## [Task to carry out]
Restate the listing below word for word, omitting any images.

# # # # # # #

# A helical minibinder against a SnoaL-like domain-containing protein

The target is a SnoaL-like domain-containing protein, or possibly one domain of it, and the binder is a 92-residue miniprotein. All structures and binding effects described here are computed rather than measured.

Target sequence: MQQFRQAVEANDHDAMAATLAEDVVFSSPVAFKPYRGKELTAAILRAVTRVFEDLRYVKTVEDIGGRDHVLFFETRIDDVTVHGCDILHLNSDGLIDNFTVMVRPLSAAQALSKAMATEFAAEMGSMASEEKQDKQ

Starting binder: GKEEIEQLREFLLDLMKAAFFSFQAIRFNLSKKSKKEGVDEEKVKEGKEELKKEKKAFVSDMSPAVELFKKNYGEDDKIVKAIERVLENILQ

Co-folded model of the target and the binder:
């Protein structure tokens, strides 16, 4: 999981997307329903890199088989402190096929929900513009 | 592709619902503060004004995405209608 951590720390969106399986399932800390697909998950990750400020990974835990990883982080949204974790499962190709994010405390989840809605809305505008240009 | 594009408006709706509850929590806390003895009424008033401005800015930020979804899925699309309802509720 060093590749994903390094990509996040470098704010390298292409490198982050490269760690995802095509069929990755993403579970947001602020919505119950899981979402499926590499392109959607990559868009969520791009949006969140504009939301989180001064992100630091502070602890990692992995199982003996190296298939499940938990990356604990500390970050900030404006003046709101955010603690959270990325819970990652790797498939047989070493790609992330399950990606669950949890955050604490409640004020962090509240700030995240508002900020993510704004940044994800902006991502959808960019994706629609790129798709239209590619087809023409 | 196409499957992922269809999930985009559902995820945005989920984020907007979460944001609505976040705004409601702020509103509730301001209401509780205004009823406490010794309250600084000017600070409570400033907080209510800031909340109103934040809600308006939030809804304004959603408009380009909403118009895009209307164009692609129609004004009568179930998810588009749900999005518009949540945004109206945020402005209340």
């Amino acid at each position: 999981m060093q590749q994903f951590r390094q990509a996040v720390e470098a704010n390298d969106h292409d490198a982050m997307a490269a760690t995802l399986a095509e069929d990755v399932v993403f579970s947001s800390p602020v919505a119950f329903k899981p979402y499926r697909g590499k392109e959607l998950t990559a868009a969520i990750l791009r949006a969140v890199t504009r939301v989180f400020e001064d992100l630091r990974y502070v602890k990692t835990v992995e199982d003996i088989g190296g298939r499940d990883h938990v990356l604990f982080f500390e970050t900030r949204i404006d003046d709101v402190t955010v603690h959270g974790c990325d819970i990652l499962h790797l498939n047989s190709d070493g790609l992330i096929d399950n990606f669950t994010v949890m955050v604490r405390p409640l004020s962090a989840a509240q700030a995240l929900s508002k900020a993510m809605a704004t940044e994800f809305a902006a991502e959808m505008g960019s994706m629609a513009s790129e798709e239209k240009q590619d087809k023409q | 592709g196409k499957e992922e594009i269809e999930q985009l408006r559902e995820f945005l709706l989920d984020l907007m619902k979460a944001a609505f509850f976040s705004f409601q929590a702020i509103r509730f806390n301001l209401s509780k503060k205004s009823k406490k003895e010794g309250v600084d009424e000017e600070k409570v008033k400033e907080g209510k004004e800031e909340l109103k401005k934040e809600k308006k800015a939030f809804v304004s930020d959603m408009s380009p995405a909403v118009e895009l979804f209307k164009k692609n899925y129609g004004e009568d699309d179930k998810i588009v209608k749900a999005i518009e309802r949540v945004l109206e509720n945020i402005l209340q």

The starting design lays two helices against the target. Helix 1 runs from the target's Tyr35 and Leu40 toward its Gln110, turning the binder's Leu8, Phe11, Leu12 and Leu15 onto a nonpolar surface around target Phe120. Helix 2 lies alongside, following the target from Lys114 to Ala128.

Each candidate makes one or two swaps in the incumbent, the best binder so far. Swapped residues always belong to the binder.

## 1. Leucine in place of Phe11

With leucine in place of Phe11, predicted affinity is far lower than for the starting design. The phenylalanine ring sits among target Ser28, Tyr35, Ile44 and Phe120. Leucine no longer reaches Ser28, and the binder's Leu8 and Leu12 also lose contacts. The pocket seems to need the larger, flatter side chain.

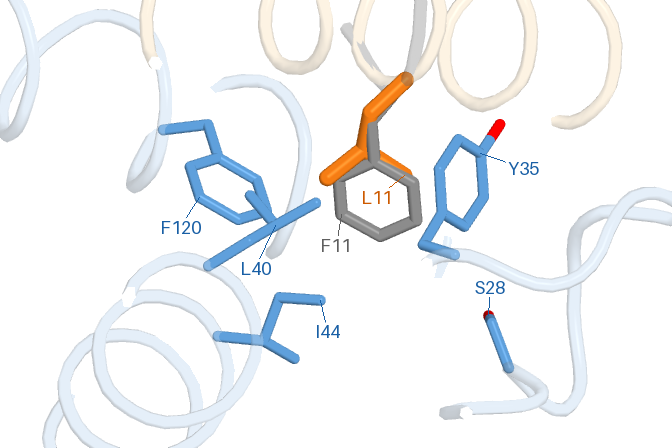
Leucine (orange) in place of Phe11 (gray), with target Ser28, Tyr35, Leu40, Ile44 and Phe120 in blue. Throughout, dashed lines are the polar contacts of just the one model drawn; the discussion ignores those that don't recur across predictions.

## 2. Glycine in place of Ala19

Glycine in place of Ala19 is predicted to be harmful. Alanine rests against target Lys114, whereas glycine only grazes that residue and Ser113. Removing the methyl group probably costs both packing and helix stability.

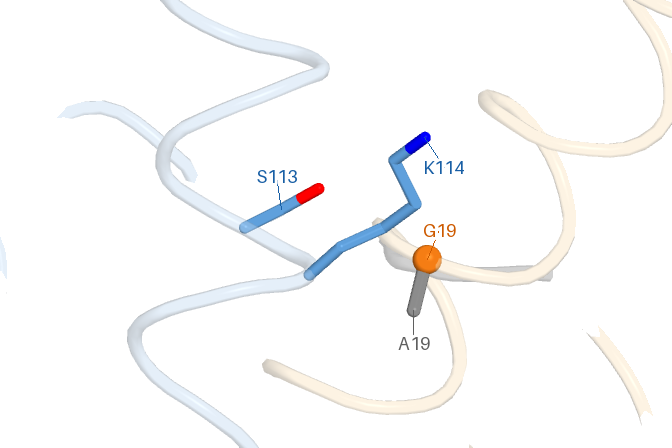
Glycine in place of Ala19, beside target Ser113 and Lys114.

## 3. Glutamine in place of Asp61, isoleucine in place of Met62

# # # # # # #

## [Worked solution]
# A helical minibinder against a SnoaL-like domain-containing protein

The target is a SnoaL-like domain-containing protein, or possibly one domain of it, and the binder is a 92-residue miniprotein. All structures and binding effects described here are computed rather than measured.

Target sequence: MQQFRQAVEANDHDAMAATLAEDVVFSSPVAFKPYRGKELTAAILRAVTRVFEDLRYVKTVEDIGGRDHVLFFETRIDDVTVHGCDILHLNSDGLIDNFTVMVRPLSAAQALSKAMATEFAAEMGSMASEEKQDKQ

Starting binder: GKEEIEQLREFLLDLMKAAFFSFQAIRFNLSKKSKKEGVDEEKVKEGKEELKKEKKAFVSDMSPAVELFKKNYGEDDKIVKAIERVLENILQ

Co-folded model of the target and the binder:
């Protein structure tokens, strides 16, 4: 999981997307329903890199088989402190096929929900513009 | 592709619902503060004004995405209608 951590720390969106399986399932800390697909998950990750400020990974835990990883982080949204974790499962190709994010405390989840809605809305505008240009 | 594009408006709706509850929590806390003895009424008033401005800015930020979804899925699309309802509720 060093590749994903390094990509996040470098704010390298292409490198982050490269760690995802095509069929990755993403579970947001602020919505119950899981979402499926590499392109959607990559868009969520791009949006969140504009939301989180001064992100630091502070602890990692992995199982003996190296298939499940938990990356604990500390970050900030404006003046709101955010603690959270990325819970990652790797498939047989070493790609992330399950990606669950949890955050604490409640004020962090509240700030995240508002900020993510704004940044994800902006991502959808960019994706629609790129798709239209590619087809023409 | 196409499957992922269809999930985009559902995820945005989920984020907007979460944001609505976040705004409601702020509103509730301001209401509780205004009823406490010794309250600084000017600070409570400033907080209510800031909340109103934040809600308006939030809804304004959603408009380009909403118009895009209307164009692609129609004004009568179930998810588009749900999005518009949540945004109206945020402005209340």
């Amino acid at each position: 999981m060093q590749q994903f951590r390094q990509a996040v720390e470098a704010n390298d969106h292409d490198a982050m997307a490269a760690t995802l399986a095509e069929d990755v399932v993403f579970s947001s800390p602020v919505a119950f329903k899981p979402y499926r697909g590499k392109e959607l998950t990559a868009a969520i990750l791009r949006a969140v890199t504009r939301v989180f400020e001064d992100l630091r990974y502070v602890k990692t835990v992995e199982d003996i088989g190296g298939r499940d990883h938990v990356l604990f982080f500390e970050t900030r949204i404006d003046d709101v402190t955010v603690h959270g974790c990325d819970i990652l499962h790797l498939n047989s190709d070493g790609l992330i096929d399950n990606f669950t994010v949890m955050v604490r405390p409640l004020s962090a989840a509240q700030a995240l929900s508002k900020a993510m809605a704004t940044e994800f809305a902006a991502e959808m505008g960019s994706m629609a513009s790129e798709e239209k240009q590619d087809k023409q | 592709g196409k499957e992922e594009i269809e999930q985009l408006r559902e995820f945005l709706l989920d984020l907007m619902k979460a944001a609505f509850f976040s705004f409601q929590a702020i509103r509730f806390n301001l209401s509780k503060k205004s009823k406490k003895e010794g309250v600084d009424e000017e600070k409570v008033k400033e907080g209510k004004e800031e909340l109103k401005k934040e809600k308006k800015a939030f809804v304004s930020d959603m408009s380009p995405a909403v118009e895009l979804f209307k164009k692609n899925y129609g004004e009568d699309d179930k998810i588009v209608k749900a999005i518009e309802r949540v945004l109206e509720n945020i402005l209340q």

The starting design lays two helices against the target. Helix 1 runs from the target's Tyr35 and Leu40 toward its Gln110, turning the binder's Leu8, Phe11, Leu12 and Leu15 onto a nonpolar surface around target Phe120. Helix 2 lies alongside, following the target from Lys114 to Ala128.

Each candidate makes one or two swaps in the incumbent, the best binder so far. Swapped residues always belong to the binder.

## 1. Leucine in place of Phe11

With leucine in place of Phe11, predicted affinity is far lower than for the starting design. The phenylalanine ring sits among target Ser28, Tyr35, Ile44 and Phe120. Leucine no longer reaches Ser28, and the binder's Leu8 and Leu12 also lose contacts. The pocket seems to need the larger, flatter side chain.

Leucine (orange) in place of Phe11 (gray), with target Ser28, Tyr35, Leu40, Ile44 and Phe120 in blue. Throughout, dashed lines are the polar contacts of just the one model drawn; the discussion ignores those that don't recur across predictions.

## 2. Glycine in place of Ala19

Glycine in place of Ala19 is predicted to be harmful. Alanine rests against target Lys114, whereas glycine only grazes that residue and Ser113. Removing the methyl group probably costs both packing and helix stability.

Glycine in place of Ala19, beside target Ser113 and Lys114.

## 3. Glutamine in place of Asp61, isoleucine in place of Met62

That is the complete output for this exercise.